Я видел его минувшей зимою, с лишком через двадцать лет после нашей последней встречи. Он живет в Казани, стал купцом, женился, имеет детей. И теперь он далек от политической работы, хотя его сочувствие направляется в ту же сторону, что и прежде.

Мы вспоминали с ним мертвых друзей, поговорили о настоящем, потом разошлись в разные стороны.

Было еще несколько членов того кружка, к которому принадлежали Аким и Надя. Из них иные были арестованы, попали в Сибирь и на всю жизнь вышли из обычной колеи. Другие остались невредимы и за эти двадцать лет успели сильно подвинуться вверх по житейской лестнице. Мелкий приказчик стал зажиточным купцом, молодая акушерка сделалась женщиной-врачом, писец стал бухгалтером в банке, бывший семинарист, промышлявший дешевыми уроками, стал инспектором народных училищ, и т. д.

Все эти люди были даровитее обычного уровня. У них было больше воли и настойчивости. Кроме того, по общему закону мелких сект и небольших общественных групп, они держались вместе и помогали друг другу. Наконец политический арест в глазах многих был своего рода рекомендацией. «Это политический, этот, наверное, не украдет», говорили даже купцы из старозаветных.
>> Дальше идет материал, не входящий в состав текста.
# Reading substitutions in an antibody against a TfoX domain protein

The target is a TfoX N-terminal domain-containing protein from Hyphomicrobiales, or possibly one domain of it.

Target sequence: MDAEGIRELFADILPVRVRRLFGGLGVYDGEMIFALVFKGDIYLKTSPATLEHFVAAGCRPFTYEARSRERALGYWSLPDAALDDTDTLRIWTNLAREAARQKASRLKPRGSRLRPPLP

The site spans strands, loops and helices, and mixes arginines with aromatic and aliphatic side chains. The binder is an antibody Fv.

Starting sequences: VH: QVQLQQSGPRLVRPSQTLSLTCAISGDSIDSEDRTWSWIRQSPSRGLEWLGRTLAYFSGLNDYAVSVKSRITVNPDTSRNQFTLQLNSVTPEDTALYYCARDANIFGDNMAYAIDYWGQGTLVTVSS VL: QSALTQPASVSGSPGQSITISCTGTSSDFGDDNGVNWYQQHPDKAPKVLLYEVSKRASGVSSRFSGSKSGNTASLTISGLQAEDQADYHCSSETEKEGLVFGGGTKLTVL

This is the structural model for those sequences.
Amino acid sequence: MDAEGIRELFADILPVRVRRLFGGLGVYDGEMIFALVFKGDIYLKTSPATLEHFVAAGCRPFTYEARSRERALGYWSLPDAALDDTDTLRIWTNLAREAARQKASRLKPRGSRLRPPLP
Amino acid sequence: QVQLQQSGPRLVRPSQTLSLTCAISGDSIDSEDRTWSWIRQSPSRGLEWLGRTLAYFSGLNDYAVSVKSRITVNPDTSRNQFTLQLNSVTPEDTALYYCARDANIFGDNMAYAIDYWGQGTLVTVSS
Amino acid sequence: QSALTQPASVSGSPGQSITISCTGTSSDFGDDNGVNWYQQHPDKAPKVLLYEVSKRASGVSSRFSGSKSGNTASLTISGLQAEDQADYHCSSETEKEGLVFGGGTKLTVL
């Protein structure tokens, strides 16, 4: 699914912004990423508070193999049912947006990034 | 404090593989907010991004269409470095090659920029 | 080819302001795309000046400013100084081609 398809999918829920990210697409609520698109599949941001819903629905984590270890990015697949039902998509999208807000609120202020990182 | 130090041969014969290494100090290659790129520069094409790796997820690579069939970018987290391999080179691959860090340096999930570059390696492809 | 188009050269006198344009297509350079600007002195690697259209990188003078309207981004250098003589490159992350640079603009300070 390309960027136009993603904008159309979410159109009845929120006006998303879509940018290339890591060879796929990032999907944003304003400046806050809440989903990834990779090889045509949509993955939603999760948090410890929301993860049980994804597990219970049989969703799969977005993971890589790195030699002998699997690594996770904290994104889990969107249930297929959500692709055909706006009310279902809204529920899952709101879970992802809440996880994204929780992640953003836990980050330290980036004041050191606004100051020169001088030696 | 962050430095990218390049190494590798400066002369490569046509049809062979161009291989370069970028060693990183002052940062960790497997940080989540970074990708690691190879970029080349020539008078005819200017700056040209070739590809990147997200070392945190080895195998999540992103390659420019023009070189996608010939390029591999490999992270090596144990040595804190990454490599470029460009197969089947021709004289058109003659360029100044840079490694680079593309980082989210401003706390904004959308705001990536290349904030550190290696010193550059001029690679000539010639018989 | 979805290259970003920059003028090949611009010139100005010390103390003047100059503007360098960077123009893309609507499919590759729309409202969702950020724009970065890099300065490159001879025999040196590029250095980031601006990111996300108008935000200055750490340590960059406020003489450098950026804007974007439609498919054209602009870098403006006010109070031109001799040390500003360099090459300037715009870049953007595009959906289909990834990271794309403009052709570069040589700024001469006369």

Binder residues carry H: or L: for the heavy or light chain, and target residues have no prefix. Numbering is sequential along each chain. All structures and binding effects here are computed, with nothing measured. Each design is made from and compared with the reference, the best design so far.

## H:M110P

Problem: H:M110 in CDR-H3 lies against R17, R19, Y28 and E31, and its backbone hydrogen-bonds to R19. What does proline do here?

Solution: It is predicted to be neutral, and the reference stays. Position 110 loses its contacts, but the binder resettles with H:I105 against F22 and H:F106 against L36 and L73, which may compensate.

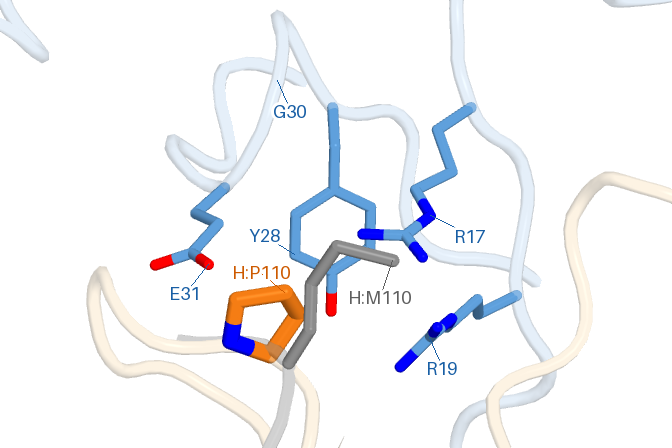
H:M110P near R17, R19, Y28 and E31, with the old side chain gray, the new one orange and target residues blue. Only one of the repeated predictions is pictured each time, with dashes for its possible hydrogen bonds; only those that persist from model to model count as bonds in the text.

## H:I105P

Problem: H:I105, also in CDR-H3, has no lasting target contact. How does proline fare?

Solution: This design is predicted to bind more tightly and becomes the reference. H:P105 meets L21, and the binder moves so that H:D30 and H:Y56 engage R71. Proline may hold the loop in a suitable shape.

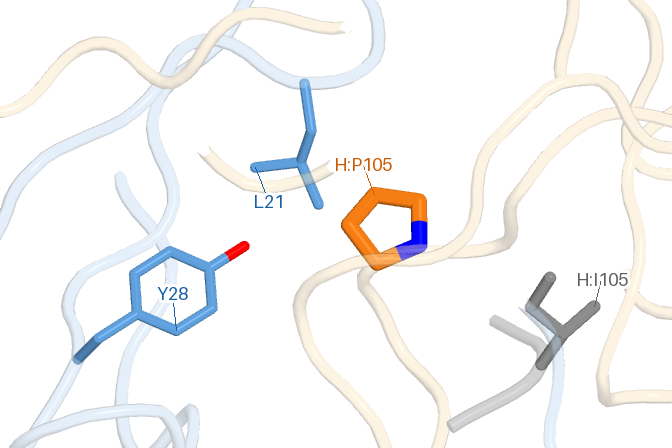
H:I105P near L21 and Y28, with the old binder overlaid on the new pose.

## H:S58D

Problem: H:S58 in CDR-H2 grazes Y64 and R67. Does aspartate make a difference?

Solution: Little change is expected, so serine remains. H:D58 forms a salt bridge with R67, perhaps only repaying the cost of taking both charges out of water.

И после первых мытарств достать место и кредит было легче.

С тех пор прошло лет двадцать, и началась новая эпоха. И снова льется кровь, и гибнут люди. Много их теперь, целые толпы. Среди всех ужасов текущего времени им легче жить и легче бороться.

В толпе с другими легче даже гибнуть. В будущем пред ними больше просвета и больше надежды. И в прошлом двери тюрьмы уже один раз широко открывались. В то время, о котором я пишу, арест был, как смерть, а тюрьма была, как львиная пещера. Все следы вели только туда, и ни один не вел обратно.